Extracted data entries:
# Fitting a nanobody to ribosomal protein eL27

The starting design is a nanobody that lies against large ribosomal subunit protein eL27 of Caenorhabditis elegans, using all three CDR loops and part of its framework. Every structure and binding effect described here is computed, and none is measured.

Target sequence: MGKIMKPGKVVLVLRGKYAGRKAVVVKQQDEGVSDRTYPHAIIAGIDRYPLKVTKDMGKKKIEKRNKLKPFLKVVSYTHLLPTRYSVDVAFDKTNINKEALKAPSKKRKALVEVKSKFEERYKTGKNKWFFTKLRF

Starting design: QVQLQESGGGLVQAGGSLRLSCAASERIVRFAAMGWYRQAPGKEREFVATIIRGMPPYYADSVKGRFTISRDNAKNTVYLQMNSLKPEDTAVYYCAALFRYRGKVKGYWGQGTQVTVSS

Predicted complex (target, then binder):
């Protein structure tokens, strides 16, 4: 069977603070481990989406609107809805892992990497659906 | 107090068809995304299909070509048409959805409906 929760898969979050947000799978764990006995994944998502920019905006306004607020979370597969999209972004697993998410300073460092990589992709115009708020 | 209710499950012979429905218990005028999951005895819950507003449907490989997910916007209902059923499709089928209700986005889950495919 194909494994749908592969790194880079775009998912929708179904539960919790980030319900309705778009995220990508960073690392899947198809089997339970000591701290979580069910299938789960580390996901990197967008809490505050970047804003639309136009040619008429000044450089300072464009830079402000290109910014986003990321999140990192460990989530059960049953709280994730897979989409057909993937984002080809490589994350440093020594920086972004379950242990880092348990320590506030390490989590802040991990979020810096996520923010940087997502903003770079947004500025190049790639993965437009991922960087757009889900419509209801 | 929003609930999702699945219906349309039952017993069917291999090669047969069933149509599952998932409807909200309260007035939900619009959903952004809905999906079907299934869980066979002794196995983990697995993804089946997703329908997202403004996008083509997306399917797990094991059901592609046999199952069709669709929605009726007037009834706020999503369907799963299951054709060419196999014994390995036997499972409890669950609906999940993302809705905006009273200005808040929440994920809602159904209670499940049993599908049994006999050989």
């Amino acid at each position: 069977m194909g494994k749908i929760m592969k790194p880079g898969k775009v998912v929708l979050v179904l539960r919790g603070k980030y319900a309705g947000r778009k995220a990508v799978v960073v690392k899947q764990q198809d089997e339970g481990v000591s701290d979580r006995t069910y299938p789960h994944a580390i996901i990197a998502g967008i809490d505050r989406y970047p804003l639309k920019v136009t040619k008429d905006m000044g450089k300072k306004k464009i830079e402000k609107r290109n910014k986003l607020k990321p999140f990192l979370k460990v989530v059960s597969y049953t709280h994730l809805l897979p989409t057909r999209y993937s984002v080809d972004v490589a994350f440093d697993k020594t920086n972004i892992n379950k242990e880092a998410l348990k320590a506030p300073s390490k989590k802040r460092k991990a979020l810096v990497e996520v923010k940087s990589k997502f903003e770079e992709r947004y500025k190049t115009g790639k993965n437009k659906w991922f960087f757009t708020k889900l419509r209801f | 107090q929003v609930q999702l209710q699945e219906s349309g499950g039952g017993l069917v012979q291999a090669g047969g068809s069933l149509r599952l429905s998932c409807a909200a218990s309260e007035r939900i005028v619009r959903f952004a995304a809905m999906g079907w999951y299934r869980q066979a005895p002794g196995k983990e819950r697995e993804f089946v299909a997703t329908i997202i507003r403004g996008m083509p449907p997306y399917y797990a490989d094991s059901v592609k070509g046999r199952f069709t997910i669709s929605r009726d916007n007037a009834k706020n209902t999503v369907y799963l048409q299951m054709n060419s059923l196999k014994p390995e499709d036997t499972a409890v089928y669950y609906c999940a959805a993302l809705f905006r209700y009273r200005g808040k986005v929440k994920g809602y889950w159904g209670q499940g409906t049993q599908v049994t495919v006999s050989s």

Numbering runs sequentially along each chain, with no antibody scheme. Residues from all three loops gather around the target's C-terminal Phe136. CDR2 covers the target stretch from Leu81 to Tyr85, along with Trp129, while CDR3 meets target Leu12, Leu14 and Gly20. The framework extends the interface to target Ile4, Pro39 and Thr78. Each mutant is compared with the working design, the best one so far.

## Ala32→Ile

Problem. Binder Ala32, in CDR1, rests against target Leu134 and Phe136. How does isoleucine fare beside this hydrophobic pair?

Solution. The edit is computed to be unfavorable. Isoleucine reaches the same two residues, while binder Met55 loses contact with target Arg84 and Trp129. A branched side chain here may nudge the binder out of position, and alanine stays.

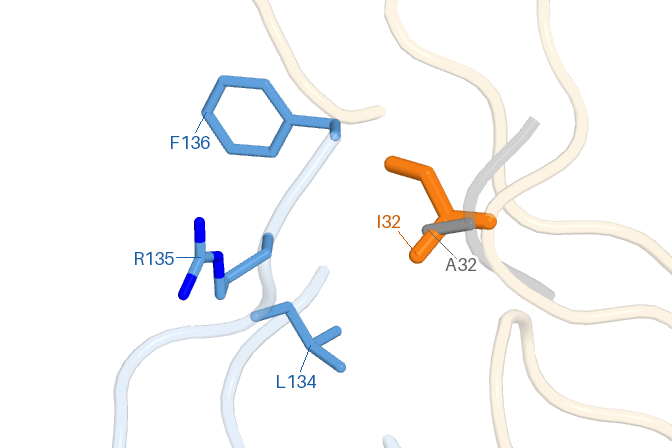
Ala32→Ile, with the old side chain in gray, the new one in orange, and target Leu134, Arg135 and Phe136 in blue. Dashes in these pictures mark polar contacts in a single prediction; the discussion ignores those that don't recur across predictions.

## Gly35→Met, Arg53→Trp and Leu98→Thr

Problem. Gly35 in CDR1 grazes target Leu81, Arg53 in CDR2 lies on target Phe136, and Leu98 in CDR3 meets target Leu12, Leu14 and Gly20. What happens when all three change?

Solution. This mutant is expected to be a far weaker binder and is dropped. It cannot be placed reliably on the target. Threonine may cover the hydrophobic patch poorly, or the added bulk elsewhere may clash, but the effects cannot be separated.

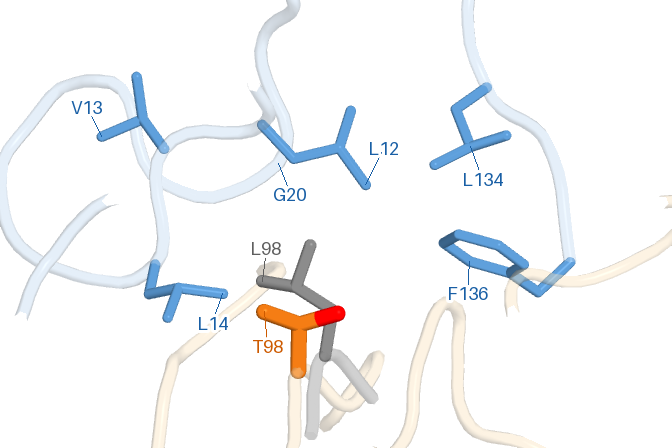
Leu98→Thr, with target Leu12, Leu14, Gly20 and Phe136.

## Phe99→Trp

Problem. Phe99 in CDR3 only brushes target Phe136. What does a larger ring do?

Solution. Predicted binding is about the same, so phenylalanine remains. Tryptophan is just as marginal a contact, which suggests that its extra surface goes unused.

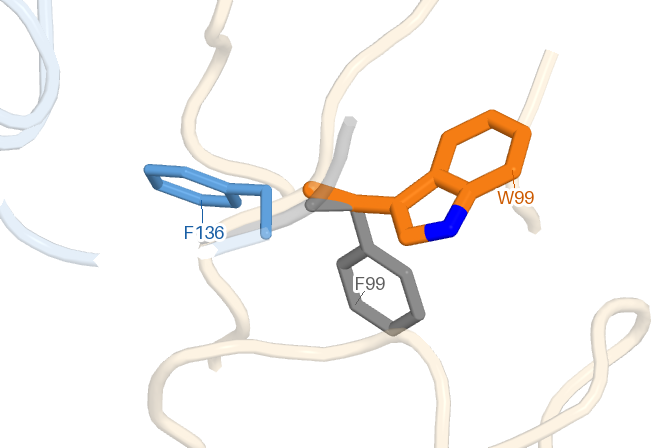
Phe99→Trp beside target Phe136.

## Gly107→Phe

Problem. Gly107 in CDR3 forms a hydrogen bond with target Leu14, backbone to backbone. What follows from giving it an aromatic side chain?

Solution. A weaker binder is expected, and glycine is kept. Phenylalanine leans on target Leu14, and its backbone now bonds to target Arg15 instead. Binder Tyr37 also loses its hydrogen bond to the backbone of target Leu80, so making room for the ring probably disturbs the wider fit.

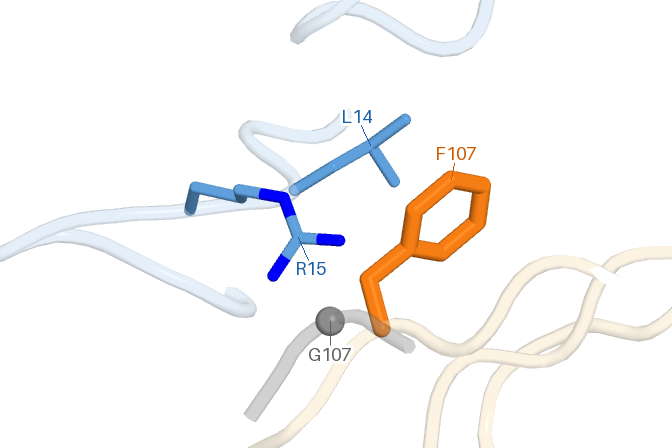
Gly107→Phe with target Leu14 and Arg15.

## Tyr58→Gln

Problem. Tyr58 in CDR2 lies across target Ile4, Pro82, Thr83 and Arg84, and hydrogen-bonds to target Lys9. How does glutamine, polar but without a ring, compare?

[Task to carry out] Could you return exactly the lines above from the line with "Phe99→Trp beside target Phe136." to the line with "Problem. Gly107 in", both included, and nothing else?

[Response]
Phe99→Trp beside target Phe136.

## Gly107→Phe

Problem. Gly107 in CDR3 forms a hydrogen bond with target Leu14, backbone to backbone. What follows from giving it an aromatic side chain?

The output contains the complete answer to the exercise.